Finite element analysis (FEA) methods

Finite element analysis (FEA) describes the object through a set of small, discrete elements, and then uses those components to compute some measure on the object. This method is typical in structural analysis for calculating how forces flow through an object and identifying areas of high stress concentration. FEA-based structural analysis can be computed using 1-d (line), 2-d (surface mesh), or 3-d (volume mesh) finite elements depending on the type of simulation.

Element-based static analysis can also be used to calculate environmental measures, such as shading and daylighting. In this case, the elements are typically 2-d surface mesh faces which compute how much light hits them over the course of some period of time.

Ray-based and graph-based methods

Ray-based methods calculate measures based on rays projected from sources.

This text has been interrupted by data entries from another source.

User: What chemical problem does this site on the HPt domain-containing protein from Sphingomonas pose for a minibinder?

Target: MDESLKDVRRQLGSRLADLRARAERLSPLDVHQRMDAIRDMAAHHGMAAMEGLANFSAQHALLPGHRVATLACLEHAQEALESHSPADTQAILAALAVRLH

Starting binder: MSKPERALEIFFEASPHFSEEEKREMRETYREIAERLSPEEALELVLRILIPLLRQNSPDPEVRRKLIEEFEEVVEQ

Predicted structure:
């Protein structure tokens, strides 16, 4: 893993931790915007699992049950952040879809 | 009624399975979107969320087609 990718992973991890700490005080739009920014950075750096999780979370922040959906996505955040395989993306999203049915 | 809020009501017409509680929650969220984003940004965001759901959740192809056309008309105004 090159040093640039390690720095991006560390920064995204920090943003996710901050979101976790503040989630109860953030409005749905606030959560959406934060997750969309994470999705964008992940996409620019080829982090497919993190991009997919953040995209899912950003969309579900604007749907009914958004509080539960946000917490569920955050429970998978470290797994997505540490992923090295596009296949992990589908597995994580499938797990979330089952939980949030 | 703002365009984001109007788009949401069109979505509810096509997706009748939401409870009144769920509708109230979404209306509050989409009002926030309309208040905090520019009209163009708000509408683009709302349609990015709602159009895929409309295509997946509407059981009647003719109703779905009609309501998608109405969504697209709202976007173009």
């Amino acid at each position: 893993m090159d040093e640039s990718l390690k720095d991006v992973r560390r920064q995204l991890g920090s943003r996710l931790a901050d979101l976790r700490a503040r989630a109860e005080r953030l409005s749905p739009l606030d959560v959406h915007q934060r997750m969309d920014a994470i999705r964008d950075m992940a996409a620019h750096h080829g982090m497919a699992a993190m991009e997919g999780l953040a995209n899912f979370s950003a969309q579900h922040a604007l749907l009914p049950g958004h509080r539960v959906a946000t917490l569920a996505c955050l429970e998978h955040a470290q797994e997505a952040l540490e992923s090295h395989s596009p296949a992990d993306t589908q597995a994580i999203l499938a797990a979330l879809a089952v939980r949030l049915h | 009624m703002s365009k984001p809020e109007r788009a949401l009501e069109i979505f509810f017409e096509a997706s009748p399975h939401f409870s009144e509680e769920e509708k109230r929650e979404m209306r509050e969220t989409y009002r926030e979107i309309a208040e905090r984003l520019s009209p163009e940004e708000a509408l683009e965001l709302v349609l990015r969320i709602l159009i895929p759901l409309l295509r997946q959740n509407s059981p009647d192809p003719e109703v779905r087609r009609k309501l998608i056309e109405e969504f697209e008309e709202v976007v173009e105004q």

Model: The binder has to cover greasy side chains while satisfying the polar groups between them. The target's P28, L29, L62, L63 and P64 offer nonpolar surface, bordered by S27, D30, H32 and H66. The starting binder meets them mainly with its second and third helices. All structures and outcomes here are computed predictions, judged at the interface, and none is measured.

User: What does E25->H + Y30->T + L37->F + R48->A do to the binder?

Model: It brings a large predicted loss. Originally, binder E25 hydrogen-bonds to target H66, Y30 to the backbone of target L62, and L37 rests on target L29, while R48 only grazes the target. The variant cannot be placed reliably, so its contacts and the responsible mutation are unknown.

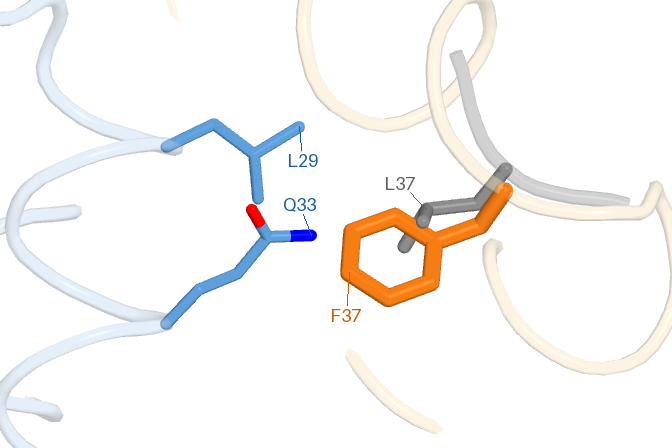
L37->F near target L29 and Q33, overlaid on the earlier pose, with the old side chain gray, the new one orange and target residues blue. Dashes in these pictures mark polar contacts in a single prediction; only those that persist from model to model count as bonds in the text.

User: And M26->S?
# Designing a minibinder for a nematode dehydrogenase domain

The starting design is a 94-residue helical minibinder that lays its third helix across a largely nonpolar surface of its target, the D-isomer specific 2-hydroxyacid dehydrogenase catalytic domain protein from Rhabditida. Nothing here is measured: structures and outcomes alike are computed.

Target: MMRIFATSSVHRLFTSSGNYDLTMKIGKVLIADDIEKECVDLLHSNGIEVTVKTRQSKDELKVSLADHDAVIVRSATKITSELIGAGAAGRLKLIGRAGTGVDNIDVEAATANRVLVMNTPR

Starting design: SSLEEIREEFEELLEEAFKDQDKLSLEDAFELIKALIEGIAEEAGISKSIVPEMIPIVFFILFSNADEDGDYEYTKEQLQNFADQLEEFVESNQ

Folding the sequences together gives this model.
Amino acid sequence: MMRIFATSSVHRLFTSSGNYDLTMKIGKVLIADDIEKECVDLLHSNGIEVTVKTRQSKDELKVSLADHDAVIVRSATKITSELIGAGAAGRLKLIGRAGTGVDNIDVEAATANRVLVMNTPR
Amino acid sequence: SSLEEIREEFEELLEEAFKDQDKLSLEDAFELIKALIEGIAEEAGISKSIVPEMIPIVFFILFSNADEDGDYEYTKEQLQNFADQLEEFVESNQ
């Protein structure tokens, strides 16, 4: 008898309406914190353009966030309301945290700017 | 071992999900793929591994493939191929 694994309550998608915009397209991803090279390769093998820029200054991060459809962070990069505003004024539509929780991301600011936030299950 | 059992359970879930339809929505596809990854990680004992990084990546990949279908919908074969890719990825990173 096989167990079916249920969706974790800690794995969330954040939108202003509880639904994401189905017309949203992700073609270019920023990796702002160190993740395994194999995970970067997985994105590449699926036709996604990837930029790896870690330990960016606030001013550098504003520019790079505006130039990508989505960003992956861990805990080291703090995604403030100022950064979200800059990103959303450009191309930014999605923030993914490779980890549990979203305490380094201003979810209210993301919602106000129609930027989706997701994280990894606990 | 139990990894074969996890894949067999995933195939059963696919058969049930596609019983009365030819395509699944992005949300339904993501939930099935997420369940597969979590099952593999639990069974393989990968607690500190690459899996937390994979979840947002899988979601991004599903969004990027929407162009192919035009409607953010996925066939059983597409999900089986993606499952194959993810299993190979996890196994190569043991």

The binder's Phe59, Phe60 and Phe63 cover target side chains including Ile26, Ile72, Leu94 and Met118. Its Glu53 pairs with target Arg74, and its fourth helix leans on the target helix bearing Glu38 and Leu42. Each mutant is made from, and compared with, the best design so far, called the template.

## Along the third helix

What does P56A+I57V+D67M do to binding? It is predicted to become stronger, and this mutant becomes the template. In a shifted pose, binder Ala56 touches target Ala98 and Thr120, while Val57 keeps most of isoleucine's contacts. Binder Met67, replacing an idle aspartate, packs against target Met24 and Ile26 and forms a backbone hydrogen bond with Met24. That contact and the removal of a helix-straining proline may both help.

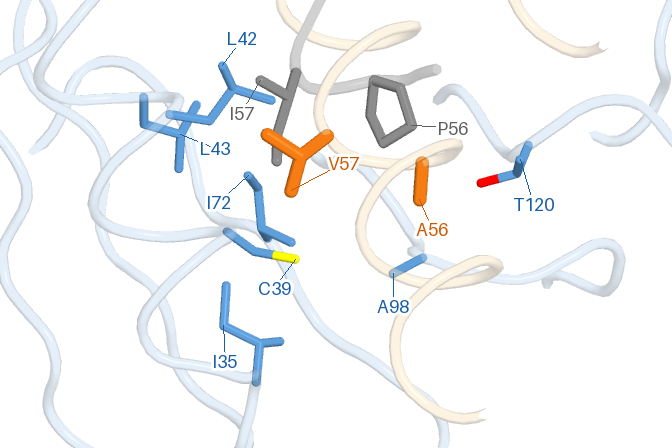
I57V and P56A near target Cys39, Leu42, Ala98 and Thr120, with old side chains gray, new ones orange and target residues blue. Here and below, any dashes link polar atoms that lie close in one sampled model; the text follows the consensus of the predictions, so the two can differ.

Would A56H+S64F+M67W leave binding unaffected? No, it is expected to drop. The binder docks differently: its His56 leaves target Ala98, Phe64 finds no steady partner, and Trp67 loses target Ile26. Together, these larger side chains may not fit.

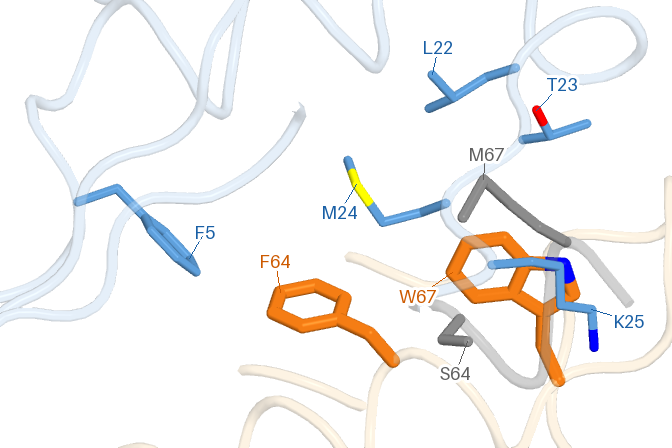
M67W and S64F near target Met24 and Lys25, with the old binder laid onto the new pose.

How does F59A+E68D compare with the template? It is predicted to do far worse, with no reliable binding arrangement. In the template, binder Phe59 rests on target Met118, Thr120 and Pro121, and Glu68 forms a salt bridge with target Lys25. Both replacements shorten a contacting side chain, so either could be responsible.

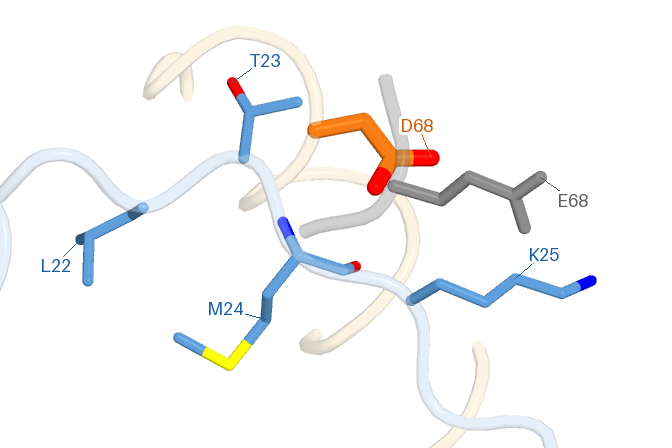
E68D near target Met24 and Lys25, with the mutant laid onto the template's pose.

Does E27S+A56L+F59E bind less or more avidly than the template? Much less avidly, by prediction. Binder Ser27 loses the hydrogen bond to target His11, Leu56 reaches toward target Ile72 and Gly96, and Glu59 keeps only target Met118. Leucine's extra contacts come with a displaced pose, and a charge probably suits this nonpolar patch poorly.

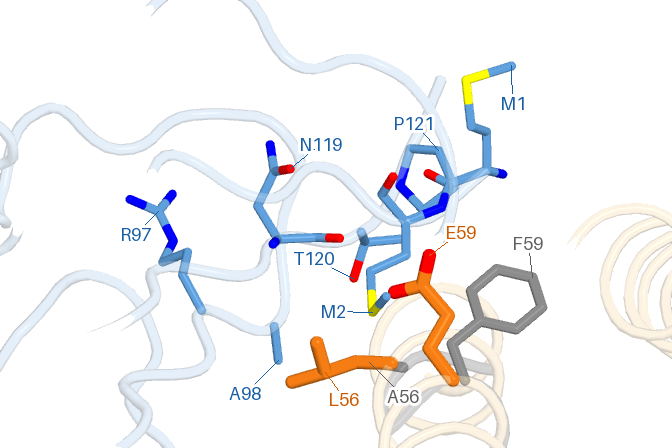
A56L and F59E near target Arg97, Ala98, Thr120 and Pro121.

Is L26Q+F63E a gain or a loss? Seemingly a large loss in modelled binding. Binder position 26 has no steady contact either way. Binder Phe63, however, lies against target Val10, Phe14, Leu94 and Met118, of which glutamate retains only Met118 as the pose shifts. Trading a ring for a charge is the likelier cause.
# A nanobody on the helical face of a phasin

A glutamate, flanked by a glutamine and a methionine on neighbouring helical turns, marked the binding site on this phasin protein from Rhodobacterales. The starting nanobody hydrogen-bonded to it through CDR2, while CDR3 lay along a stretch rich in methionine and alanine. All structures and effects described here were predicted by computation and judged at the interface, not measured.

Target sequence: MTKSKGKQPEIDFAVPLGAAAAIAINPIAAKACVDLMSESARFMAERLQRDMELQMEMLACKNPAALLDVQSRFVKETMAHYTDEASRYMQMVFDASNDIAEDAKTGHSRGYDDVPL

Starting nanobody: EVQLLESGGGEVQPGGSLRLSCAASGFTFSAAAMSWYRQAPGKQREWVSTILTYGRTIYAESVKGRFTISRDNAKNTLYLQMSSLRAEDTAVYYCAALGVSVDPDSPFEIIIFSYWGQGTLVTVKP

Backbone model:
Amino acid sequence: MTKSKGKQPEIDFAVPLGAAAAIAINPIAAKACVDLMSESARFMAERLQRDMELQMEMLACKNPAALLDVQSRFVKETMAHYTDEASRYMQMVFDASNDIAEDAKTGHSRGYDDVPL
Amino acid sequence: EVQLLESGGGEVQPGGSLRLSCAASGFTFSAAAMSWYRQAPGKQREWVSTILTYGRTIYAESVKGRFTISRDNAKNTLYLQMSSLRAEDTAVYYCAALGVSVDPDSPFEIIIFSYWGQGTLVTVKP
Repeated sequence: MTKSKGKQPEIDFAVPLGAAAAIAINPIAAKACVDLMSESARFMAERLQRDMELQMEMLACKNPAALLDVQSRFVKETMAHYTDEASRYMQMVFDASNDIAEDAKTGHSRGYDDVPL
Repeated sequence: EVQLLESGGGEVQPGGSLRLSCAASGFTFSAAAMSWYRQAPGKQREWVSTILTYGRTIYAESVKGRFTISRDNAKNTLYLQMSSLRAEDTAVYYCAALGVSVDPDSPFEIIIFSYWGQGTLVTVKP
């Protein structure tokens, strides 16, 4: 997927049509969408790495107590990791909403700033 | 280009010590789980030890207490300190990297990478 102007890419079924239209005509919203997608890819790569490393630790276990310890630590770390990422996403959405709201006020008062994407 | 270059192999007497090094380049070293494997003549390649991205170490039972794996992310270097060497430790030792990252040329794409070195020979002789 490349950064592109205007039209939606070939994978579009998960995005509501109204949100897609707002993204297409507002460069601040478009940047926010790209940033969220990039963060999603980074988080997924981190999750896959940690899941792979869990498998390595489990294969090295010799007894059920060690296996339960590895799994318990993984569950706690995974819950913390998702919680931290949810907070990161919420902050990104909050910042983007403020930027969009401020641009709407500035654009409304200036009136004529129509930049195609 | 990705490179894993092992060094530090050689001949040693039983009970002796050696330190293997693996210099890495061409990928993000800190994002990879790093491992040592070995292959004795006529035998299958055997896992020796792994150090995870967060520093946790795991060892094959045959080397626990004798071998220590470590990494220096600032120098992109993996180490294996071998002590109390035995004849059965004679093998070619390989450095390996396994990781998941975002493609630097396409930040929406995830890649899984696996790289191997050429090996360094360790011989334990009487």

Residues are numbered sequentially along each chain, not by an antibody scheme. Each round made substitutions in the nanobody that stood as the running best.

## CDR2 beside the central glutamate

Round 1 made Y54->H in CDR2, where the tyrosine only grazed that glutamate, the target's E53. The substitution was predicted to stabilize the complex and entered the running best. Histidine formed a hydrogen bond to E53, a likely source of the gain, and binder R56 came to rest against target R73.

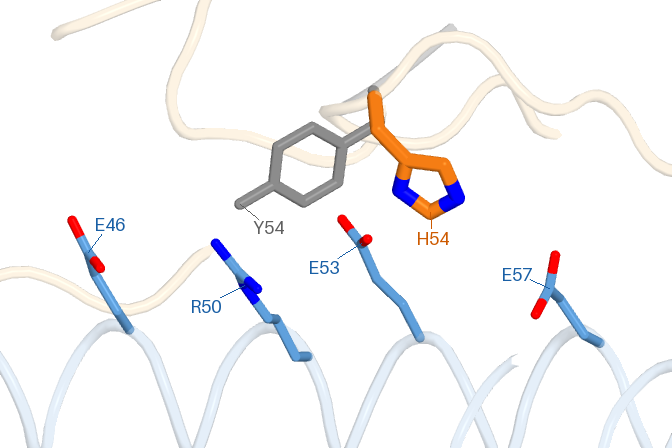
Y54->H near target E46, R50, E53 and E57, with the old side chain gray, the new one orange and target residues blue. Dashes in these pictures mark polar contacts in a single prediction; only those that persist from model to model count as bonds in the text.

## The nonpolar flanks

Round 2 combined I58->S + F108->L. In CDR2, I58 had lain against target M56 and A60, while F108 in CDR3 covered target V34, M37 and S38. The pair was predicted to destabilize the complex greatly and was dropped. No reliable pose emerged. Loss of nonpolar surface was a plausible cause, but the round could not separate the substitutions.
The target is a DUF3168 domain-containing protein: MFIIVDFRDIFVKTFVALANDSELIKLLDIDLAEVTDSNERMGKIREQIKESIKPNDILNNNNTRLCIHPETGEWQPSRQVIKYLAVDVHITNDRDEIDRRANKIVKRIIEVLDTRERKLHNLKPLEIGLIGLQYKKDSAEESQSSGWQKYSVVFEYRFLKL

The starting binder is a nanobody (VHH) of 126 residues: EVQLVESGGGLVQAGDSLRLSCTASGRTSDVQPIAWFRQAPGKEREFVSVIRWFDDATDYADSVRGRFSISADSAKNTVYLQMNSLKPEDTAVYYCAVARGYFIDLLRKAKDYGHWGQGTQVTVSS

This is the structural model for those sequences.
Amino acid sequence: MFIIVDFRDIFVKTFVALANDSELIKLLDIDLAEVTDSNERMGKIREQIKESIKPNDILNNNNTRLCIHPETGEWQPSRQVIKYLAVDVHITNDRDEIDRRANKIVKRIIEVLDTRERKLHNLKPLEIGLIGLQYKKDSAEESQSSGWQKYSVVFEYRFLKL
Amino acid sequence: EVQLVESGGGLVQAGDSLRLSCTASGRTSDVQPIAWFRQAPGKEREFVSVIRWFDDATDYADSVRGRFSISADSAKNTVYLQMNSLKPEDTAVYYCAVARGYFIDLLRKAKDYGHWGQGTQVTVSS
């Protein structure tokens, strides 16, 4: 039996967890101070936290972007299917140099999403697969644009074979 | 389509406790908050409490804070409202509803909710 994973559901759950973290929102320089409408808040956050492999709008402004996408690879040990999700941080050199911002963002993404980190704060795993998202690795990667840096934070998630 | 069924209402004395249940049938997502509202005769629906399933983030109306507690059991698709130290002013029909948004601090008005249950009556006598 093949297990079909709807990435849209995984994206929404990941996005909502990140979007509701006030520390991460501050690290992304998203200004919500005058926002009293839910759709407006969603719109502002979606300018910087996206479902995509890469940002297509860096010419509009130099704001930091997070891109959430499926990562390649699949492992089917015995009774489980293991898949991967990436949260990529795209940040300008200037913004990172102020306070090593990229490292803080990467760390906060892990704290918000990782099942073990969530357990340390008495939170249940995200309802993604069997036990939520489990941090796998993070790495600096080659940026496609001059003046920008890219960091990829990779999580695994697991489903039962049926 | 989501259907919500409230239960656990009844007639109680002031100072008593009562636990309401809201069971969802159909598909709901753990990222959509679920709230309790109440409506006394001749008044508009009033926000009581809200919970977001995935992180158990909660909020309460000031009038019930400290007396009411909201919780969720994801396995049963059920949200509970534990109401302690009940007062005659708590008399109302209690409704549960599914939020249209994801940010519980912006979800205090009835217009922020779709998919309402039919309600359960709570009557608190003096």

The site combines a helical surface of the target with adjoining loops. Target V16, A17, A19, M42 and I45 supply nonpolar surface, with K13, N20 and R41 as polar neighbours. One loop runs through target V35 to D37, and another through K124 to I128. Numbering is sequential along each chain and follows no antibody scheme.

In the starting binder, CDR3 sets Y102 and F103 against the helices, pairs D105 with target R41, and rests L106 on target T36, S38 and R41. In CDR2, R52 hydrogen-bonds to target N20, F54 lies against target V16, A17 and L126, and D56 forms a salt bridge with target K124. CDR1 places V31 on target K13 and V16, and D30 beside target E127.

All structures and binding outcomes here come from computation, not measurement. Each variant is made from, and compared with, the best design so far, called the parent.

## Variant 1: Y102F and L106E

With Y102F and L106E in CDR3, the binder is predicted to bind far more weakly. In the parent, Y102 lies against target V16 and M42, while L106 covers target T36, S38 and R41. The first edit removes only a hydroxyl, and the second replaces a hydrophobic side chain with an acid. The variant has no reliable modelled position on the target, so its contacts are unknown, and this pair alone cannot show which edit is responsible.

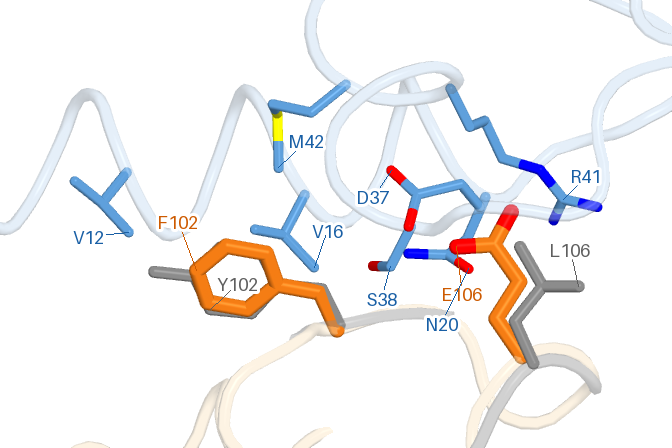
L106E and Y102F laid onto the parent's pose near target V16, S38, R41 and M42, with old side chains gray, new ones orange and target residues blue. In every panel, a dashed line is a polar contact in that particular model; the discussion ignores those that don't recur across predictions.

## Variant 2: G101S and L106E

One example of a ray-based method is view analysis, which is typically calculated using an isovist.

Graph-based methods use graphs or network structures to calculate measures about a space. Graphs can be used to calculate things such as routing, travel distances, adjacency, or clustering. Graph analysis is a dominant tool in a set of techniques for spatial analysis called Space Syntax.

Dynamic methods are used for measures that cannot be calculated all at once, but rely on many steps of sequential calculation to compute. They typically work by creating an environment of ‘agents’ and then simulating how they interact with each other and their environment until they reach an equilibrium (also called convergence).

Because they require a sequence of steps, these measures typically take longer to calculate, and are more computationally expensive. Due to their complexity, such simulations also usually require specialized standalone software, and can thus be difficult to incorporate into an automated generative design workflow. For these reasons they are usually difficult to use with generative design, although there has been some interesting recent research in using machine learning to model the results of complex dynamic simulations so that they can be run faster within a generative design framework.

Physics-based solvers and computational fluid dynamics (CFD)

Physics-based solvers calculate the equilibrium states for a series of elements with dynamic properties relative to forces operating within their environment. These methods are typically used for techniques of ‘form finding’ or ‘relaxation’, where a form is modeled as a series of elastic members which are subject to internal and external forces, and then the form is allowed to move until the forces in all members are equalized. This tends to result in a form which is more efficient at distributing structural loads.

Computational fluid dynamics (CFD) calculates the movement of fluids through a 3d environment. This type of analysis is very difficult and computationally expensive, since fluid dynamics are governed by complex dynamic behaviors, and must be calculated step by step over some period of time until convergence. The properties of the fluid can be calibrated so the same method can be used to study air flow, water currents, and the dissipation of heat.

Crowd simulation

Crowd simulation computes the behavior of human agents in space over a period of time. Similar to other dynamic methods, it works by populating the space with autonomous agents who are programmed with behaviors that mimic how humans perceive and navigate within a space. Such simulations can be extremely useful for architectural and urban design applications, particularly for studying large public spaces such as shopping malls, airports, and public squares.

These simulation methods provide ways of measuring how a design performs according to complex real-world conditions. Not only can these measures be used to understand individual designs, but they can also be used to guide an optimization algorithm in automatically searching a space of possible designs in order to find the best performing options.